Should the word "lies" occur in a line of the records, copy that line.
[Start of section]
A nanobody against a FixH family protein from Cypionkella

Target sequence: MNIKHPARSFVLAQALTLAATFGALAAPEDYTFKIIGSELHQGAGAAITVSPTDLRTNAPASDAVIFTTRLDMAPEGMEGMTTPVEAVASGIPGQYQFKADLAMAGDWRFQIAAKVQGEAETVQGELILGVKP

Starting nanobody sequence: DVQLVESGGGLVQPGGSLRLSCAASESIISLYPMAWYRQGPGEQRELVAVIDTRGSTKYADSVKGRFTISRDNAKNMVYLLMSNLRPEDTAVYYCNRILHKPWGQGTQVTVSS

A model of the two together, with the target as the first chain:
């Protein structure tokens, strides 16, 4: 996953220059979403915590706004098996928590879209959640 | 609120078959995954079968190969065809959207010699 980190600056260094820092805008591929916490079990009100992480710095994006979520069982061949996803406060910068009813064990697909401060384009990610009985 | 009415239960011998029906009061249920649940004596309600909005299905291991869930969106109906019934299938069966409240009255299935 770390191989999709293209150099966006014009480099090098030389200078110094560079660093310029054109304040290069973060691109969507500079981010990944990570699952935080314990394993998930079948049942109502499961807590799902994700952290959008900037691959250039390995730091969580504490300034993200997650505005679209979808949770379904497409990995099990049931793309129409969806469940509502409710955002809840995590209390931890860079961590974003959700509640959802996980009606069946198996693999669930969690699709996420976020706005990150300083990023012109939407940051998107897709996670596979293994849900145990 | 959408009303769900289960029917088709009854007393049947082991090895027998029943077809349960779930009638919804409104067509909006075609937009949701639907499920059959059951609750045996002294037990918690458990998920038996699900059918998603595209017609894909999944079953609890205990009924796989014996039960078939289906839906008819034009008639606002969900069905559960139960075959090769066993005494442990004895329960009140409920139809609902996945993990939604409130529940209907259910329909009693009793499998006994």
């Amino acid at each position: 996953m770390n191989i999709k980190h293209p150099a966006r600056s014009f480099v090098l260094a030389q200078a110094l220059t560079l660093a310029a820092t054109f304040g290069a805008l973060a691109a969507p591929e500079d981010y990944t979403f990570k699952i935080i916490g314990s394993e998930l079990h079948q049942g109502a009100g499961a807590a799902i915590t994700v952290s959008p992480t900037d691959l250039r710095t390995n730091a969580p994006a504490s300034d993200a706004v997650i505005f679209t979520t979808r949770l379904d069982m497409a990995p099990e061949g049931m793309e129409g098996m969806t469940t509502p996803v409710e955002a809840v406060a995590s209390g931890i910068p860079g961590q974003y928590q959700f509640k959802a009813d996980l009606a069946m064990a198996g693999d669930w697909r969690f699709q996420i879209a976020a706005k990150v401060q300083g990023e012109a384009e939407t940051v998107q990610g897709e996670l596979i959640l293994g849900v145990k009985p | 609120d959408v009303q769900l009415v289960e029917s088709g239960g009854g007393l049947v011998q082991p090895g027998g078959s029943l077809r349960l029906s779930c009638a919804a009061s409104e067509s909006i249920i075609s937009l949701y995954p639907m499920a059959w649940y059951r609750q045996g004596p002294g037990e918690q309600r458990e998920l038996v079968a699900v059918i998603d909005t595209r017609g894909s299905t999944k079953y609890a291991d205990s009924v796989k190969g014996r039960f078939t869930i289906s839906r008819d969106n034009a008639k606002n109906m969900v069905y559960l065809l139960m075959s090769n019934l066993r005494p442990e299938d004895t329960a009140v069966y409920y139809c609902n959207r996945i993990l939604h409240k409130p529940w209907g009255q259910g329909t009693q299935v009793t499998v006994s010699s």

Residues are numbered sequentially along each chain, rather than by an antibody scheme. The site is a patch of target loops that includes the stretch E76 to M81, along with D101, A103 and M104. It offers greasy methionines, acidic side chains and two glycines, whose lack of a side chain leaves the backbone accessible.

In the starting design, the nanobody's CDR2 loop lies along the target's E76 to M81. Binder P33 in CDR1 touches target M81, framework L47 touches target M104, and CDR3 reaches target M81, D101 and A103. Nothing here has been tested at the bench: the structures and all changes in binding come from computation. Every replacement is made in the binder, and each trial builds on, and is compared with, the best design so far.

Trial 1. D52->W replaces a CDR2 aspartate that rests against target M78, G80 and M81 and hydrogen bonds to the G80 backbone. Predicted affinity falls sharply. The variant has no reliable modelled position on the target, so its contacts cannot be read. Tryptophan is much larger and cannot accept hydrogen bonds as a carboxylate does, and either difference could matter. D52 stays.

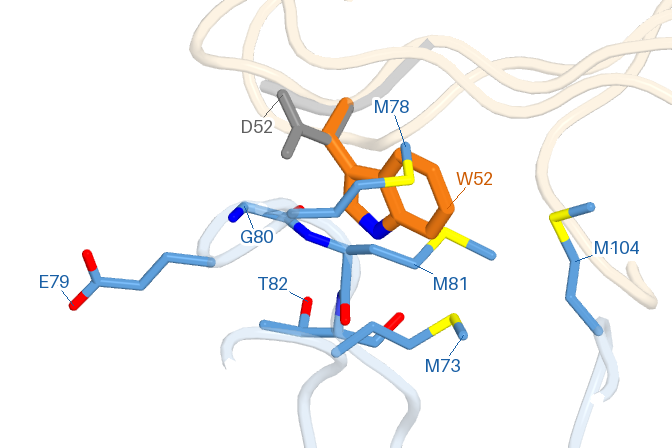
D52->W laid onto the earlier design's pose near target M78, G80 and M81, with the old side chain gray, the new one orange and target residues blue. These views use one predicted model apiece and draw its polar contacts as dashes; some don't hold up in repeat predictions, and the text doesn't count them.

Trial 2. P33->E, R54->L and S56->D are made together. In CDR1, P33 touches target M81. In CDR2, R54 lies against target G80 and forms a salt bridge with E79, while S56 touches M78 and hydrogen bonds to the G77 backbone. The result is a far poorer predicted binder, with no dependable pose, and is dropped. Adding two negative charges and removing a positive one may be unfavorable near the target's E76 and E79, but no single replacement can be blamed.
[End of section]
> TASK RESPONSE
In the starting design, the nanobody's CDR2 loop lies along the target's E76 to M81. Binder P33 in CDR1 touches target M81, framework L47 touches target M104, and CDR3 reaches target M81, D101 and A103. Nothing here has been tested at the bench: the structures and all changes in binding come from computation. Every replacement is made in the binder, and each trial builds on, and is compared with, the best design so far.
Trial 2. P33->E, R54->L and S56->D are made together. In CDR1, P33 touches target M81. In CDR2, R54 lies against target G80 and forms a salt bridge with E79, while S56 touches M78 and hydrogen bonds to the G77 backbone. The result is a far poorer predicted binder, with no dependable pose, and is dropped. Adding two negative charges and removing a positive one may be unfavorable near the target's E76 and E79, but no single replacement can be blamed.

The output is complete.